My H left me and our DCs almost a year ago, making ridiculous and unfounded allegations and telling me that he no longer loved me and we endured a very difficult few months. He accused me of being unfaithful and was often angry. He totally detached from me and our family emotionally which I found very hard to deal with.
But I did the best I could, took DCs on holiday by myself, redecorated, had counselling which helped enormously, tried to keep strong and I feel proud of the way I managed.
At the end of last year, he asked me to reconcile, and giving him the benefit of the doubt we had counselling together, which was a disaster, he had no intention really of making any changes, stayed angry, grumpy, unhappy and made ridiculous demands I refused to agree to. Fortunately, I didn't let him move back in at any point, because the subsequent upheaval was damaging enough for DCs as it was :-(
I then find out that he has an Adultwork account, I confront him and he lies - repeatedly. Over and over again. We separate, sort out finances and a few months in I am doing ok, DCs are remarkably well-adjusted, not seeing much of him but coping, and we are happy as a unit.
Then on Tuesday this week, I find out completely by accident that he and OW (whose existence he has always denied) are about to buy a house together. I have no idea how long they have been together. I have no idea what the hell is going on. I feel shattered.

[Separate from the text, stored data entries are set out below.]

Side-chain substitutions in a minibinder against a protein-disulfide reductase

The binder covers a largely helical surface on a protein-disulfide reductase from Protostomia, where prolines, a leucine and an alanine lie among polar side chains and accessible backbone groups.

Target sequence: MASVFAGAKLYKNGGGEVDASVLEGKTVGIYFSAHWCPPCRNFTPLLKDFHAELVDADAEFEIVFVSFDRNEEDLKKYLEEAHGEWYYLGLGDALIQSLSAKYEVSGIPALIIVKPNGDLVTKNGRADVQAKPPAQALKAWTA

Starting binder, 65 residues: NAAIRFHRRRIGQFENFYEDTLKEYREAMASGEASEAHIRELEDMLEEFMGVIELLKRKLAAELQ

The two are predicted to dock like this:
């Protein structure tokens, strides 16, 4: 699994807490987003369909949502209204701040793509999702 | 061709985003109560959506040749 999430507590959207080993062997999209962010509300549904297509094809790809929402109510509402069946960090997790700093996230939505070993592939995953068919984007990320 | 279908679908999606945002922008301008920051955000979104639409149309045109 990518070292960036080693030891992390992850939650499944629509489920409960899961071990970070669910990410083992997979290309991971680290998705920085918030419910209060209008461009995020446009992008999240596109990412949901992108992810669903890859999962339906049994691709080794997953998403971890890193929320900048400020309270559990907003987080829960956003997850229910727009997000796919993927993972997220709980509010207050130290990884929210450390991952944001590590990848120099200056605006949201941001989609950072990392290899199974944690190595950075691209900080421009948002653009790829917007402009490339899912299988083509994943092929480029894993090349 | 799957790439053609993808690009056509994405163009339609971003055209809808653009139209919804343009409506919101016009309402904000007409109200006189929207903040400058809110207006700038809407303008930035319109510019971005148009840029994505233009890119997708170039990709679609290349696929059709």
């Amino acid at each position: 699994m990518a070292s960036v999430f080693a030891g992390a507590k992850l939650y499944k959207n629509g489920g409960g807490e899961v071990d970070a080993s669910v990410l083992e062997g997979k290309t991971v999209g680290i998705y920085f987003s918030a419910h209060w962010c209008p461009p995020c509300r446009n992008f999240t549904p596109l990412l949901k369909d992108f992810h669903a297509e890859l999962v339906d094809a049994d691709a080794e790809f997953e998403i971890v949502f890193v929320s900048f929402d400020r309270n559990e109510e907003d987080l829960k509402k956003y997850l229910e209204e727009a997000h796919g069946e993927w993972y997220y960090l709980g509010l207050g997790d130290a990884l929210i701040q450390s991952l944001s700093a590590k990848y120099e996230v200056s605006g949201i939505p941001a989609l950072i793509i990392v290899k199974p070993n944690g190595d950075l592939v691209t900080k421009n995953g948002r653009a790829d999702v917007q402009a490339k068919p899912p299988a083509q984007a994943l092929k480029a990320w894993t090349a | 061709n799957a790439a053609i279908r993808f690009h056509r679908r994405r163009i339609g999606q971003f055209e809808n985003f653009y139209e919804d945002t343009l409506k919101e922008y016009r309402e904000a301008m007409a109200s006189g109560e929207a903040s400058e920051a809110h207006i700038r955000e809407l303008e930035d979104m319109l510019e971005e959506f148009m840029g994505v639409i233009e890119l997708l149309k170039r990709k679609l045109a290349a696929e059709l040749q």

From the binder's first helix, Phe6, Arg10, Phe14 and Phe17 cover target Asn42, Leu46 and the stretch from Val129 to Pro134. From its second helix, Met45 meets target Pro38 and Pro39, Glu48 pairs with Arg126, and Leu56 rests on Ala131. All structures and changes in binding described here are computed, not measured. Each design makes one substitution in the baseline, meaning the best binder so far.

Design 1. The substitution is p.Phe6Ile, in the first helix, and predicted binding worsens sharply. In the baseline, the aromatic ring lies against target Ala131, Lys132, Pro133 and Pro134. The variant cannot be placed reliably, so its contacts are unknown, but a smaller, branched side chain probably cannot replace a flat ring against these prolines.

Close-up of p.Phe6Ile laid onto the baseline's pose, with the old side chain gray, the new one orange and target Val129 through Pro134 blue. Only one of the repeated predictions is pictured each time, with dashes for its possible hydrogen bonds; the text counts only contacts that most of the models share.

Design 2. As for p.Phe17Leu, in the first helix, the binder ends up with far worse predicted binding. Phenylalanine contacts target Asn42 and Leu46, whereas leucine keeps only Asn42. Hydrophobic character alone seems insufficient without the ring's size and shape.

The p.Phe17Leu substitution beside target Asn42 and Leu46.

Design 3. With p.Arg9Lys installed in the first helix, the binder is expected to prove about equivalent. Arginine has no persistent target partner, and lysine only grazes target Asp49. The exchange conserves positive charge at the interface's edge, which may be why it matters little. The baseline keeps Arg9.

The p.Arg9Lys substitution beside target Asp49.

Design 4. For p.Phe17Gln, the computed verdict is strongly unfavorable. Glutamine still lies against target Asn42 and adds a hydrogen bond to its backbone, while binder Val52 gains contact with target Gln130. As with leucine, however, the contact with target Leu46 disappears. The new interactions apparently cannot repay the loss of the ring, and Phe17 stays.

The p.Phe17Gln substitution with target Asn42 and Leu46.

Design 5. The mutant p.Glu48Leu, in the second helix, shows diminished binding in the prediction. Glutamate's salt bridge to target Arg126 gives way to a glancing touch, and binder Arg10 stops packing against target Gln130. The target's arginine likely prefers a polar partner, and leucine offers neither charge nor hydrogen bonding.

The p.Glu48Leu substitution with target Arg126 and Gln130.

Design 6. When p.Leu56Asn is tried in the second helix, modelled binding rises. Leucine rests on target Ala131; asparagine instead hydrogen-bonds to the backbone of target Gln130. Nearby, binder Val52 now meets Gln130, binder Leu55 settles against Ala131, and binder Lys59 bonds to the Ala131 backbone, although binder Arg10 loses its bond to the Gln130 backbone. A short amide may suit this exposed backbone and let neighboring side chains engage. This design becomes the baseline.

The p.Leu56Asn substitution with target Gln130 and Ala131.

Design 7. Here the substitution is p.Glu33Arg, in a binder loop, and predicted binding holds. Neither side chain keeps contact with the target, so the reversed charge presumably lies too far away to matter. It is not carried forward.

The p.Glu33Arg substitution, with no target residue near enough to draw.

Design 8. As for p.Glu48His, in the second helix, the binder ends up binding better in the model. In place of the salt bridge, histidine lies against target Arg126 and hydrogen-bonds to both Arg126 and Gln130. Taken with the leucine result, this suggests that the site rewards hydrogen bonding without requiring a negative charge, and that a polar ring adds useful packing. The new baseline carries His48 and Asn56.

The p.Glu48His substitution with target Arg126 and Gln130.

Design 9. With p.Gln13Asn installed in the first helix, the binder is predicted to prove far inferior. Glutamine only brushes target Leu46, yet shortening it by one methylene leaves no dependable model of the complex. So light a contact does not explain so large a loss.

I honestly don't know how much more I can take. How many times am I going to have to be on the receiving end of this sort of body-blow? Why does it still hurt so much? I don't think it is so much about the fact that there is OW but by the fact that I just feel like my whole marriage has been a sham, one big lie and I don't know how many more times I am going to have to haul myself through.
I don't want to be with him. Ever. So why does it still really hurt? Is it ever going to end? I feel broken - again. And I just don't know what to do.